First, SnapLogic’s CEO is Gaurav Dhillon, who founded enterprise-software developer Informatica Corp. in 1993 and ran it for 12 years. The first investment firm Punter worked for, Integral Capital Partners, was an early backer of Informatica.
“Even had Informatica been a much more modest success, SnapLogic would have been just as enticing to me because of the shared history and mutual respect [between Punter and Dhillon],” Punter says. “That was more than half of the decision.”

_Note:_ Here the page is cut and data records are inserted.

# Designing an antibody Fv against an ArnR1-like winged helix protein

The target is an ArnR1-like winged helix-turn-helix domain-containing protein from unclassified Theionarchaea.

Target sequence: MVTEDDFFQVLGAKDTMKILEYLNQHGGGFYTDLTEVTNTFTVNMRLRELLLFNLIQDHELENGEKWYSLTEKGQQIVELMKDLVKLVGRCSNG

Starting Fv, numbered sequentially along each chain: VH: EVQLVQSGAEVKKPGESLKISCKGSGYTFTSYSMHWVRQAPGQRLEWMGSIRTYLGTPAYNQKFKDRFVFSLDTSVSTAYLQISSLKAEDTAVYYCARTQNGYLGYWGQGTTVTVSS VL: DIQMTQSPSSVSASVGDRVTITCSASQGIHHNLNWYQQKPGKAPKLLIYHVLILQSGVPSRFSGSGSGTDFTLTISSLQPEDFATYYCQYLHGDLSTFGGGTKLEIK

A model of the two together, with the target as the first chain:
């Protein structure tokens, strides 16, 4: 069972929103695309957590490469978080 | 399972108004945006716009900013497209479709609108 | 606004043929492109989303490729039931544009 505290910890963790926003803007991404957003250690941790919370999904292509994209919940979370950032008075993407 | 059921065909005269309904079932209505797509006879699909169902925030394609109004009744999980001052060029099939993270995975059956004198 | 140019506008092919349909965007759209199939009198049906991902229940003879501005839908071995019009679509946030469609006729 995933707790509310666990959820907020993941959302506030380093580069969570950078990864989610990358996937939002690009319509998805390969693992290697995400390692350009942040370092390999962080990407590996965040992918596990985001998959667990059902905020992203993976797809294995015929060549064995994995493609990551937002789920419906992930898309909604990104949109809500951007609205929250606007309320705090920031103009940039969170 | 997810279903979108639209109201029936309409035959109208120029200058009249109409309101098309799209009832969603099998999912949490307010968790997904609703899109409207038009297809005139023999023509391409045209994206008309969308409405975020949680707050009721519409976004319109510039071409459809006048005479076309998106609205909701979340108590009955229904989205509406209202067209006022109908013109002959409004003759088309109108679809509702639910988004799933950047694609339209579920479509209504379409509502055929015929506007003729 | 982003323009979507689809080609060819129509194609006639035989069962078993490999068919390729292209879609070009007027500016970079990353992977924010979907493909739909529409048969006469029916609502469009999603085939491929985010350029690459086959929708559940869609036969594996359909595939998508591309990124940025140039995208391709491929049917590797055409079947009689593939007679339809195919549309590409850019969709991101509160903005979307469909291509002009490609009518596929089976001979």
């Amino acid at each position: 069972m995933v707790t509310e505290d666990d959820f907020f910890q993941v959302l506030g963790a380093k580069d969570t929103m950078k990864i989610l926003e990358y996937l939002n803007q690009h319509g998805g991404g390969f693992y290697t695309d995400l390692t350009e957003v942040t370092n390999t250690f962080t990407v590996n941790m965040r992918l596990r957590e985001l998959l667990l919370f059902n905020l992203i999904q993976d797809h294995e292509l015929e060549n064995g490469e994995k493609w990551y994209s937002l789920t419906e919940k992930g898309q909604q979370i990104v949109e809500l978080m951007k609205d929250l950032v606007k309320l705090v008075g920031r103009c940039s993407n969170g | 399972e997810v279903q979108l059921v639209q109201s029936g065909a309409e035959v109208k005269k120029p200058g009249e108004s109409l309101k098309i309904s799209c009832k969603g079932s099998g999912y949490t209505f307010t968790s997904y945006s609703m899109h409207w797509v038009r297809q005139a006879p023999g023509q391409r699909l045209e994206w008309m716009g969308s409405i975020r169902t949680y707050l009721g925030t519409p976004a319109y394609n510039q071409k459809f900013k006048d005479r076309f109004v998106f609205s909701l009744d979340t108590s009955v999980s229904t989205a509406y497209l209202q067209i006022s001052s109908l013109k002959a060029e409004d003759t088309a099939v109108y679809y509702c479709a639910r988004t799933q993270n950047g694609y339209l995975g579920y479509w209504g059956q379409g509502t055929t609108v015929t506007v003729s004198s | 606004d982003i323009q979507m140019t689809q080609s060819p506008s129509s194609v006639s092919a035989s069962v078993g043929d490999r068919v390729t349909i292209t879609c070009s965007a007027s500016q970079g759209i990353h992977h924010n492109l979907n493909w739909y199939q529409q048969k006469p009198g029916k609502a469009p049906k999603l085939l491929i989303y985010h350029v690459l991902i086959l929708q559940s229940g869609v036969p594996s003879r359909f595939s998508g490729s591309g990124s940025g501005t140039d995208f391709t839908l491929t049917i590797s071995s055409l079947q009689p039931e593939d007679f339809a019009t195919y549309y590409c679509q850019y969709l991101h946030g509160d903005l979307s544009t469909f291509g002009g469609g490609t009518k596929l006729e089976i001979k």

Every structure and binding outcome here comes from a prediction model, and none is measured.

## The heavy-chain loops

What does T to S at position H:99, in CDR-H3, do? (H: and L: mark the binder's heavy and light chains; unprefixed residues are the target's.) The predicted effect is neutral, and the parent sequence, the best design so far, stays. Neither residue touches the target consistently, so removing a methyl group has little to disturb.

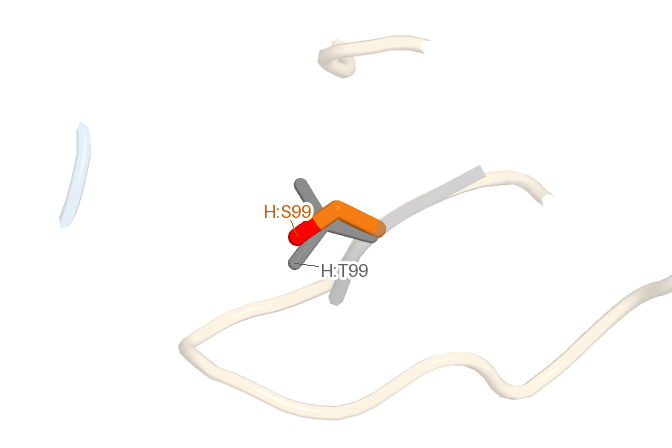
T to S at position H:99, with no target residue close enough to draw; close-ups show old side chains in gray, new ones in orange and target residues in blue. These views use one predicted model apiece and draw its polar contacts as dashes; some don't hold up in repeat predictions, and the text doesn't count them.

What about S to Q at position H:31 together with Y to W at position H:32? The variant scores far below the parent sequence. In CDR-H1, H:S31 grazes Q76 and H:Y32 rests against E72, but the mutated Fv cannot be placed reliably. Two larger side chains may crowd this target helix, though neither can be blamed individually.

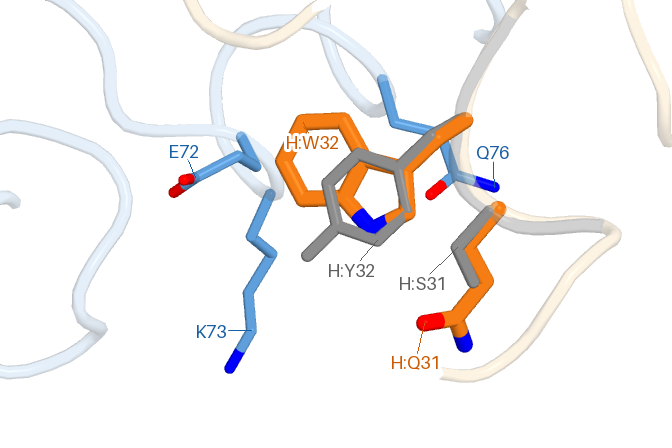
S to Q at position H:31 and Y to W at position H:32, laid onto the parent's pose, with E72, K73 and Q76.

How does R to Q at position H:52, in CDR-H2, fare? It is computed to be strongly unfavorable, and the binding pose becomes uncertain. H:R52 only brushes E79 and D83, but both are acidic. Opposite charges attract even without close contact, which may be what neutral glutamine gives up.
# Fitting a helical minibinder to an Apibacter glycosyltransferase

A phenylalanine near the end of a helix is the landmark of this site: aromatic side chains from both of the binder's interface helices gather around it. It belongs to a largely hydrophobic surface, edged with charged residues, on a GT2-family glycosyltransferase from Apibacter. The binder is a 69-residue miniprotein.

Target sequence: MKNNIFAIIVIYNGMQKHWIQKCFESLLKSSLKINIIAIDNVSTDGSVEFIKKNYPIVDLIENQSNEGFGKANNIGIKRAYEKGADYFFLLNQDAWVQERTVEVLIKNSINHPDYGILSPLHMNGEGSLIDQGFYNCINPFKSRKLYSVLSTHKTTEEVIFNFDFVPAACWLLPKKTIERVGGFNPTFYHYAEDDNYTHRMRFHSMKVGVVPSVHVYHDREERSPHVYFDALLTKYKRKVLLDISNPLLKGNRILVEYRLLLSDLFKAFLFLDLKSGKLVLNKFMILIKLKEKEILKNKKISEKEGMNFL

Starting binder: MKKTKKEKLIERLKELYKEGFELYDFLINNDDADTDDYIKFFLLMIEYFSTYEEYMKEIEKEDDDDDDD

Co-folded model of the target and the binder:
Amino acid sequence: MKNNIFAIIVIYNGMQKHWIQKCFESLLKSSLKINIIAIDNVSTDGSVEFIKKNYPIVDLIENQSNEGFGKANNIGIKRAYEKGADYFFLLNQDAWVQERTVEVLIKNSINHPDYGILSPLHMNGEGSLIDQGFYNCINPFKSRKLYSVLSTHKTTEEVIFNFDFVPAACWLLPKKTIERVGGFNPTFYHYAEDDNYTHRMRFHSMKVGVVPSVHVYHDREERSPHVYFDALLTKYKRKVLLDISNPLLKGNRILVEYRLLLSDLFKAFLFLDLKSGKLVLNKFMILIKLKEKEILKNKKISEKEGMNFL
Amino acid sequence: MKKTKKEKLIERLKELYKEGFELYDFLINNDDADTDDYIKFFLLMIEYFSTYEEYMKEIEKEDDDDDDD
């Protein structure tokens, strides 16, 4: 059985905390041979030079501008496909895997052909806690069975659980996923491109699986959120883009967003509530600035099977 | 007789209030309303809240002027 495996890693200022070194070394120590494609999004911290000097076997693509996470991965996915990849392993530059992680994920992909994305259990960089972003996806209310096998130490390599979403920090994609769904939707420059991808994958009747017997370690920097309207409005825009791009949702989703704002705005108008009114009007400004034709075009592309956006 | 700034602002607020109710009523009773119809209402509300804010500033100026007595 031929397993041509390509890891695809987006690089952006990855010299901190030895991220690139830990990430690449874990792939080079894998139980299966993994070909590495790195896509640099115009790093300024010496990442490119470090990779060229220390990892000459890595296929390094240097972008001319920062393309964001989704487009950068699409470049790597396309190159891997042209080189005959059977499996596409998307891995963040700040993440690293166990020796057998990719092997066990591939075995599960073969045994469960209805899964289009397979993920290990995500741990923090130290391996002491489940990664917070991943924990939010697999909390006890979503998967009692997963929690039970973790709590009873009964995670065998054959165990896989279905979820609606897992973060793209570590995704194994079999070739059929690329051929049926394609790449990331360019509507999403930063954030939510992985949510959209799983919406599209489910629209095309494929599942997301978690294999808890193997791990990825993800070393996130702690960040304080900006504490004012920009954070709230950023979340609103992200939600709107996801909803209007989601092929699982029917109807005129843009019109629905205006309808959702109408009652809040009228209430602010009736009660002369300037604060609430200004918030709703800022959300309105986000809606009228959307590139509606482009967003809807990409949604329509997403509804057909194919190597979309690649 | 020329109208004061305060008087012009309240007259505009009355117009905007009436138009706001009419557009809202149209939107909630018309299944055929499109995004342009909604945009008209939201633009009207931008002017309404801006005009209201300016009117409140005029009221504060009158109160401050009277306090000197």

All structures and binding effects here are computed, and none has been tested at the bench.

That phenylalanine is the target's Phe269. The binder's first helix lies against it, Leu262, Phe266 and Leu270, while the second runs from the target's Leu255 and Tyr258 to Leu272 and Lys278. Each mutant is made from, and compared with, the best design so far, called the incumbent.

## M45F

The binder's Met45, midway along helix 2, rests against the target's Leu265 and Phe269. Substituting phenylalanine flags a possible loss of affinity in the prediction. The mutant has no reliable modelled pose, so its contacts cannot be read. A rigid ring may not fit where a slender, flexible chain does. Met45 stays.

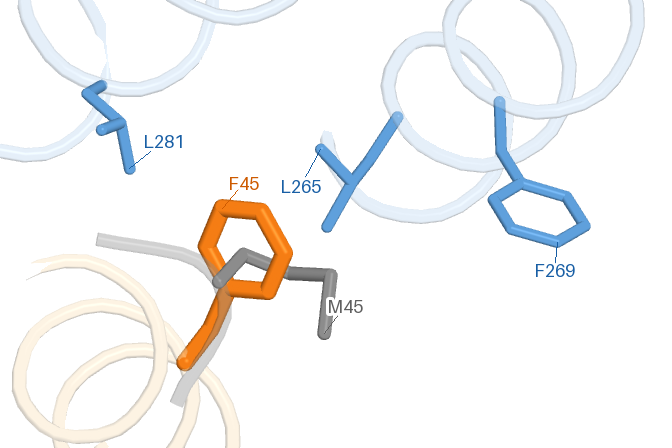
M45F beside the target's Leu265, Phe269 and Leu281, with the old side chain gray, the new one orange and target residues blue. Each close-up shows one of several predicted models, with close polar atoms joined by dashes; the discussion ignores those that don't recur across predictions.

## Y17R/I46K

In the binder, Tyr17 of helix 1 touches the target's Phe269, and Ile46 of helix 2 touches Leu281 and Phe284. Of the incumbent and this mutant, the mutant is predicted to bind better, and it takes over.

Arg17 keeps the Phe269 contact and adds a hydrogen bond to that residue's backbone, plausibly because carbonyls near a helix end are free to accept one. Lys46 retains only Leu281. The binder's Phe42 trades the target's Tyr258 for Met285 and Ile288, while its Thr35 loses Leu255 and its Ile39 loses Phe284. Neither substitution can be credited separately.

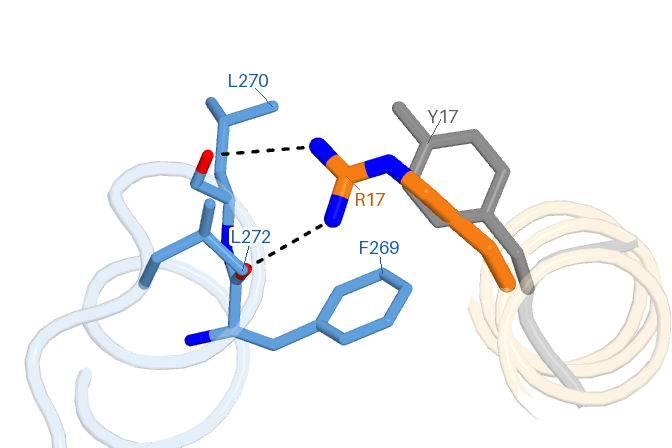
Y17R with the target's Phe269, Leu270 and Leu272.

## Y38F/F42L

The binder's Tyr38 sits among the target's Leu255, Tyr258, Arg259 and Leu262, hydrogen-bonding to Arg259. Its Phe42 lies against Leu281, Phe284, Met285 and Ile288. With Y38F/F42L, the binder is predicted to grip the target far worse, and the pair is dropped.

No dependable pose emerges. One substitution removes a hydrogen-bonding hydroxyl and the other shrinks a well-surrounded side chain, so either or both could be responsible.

The rest of the decision was largely about the particular business opportunity SnapLogic presented. Clearly, cloud software integration services is a business poised for huge growth. “Big companies are going to have hundreds of cloud applications,” says Punter. “The [demand for integration services] is already 10-fold what it was in the 1990s for client-server software.”
But more than getting into a growth field generally, Punter says he had acquired so much experience in evaluating technology companies that he could easily spot one with a high degree of differentiation from its market competitors.
He says SnapLogic does not merely build “pipes” that connect applications, it also offers an easy-to-use system for managing and monitoring data flow among numerous systems. To implement multiple pipes among disparate systems and have all the data they transmit look similar normally would require “a deep-in-the-weeds programmer,” but SnapLogic, Punter claims, is a better alternative.
“The opportunity for us is a multiple of what Informatica’s was,” he forecasts. Informatica, which went public in 1999, expects to surpass $1 billion in revenue for the first time this year.
So far SnapLogic has taken $30 million in venture funding, mostly from Andreessen Horowitz and Ignition Partners. Recent customer wins, the company says, include Netflix, Best Buy, Fox News, Activision, ING Direct and Pandora.
That points to Punter’s third reason for taking the job: “Unlike the first two startups I was directly involved with, they had crossed that chasm from nothing to something.”
For at least the next year Punter will spend most of his time developing the company’s strategic plan, closely monitoring sales execution and productivity, tracking ROI from marketing expenditures, and making sure the company, which currently has about 70 employees, hires the right people. About that last item, he says, “This time around I’m going to be much more focused on people” than he was with the previous two companies.
Asked what kind of mind-set the CFO of a technology startup should have, Punter says, “Fundamentally, this valley is built on optimism. You have to have faith in the people around you and conviction that the market you’re serving will be there.
“You know, sometimes the technology needs to be built ahead of the market need. We didn’t know we needed smart phones until Apple showed us. Everyone in the company, whether a finance person or the engineer building the product, needs to have that optimism and faith.”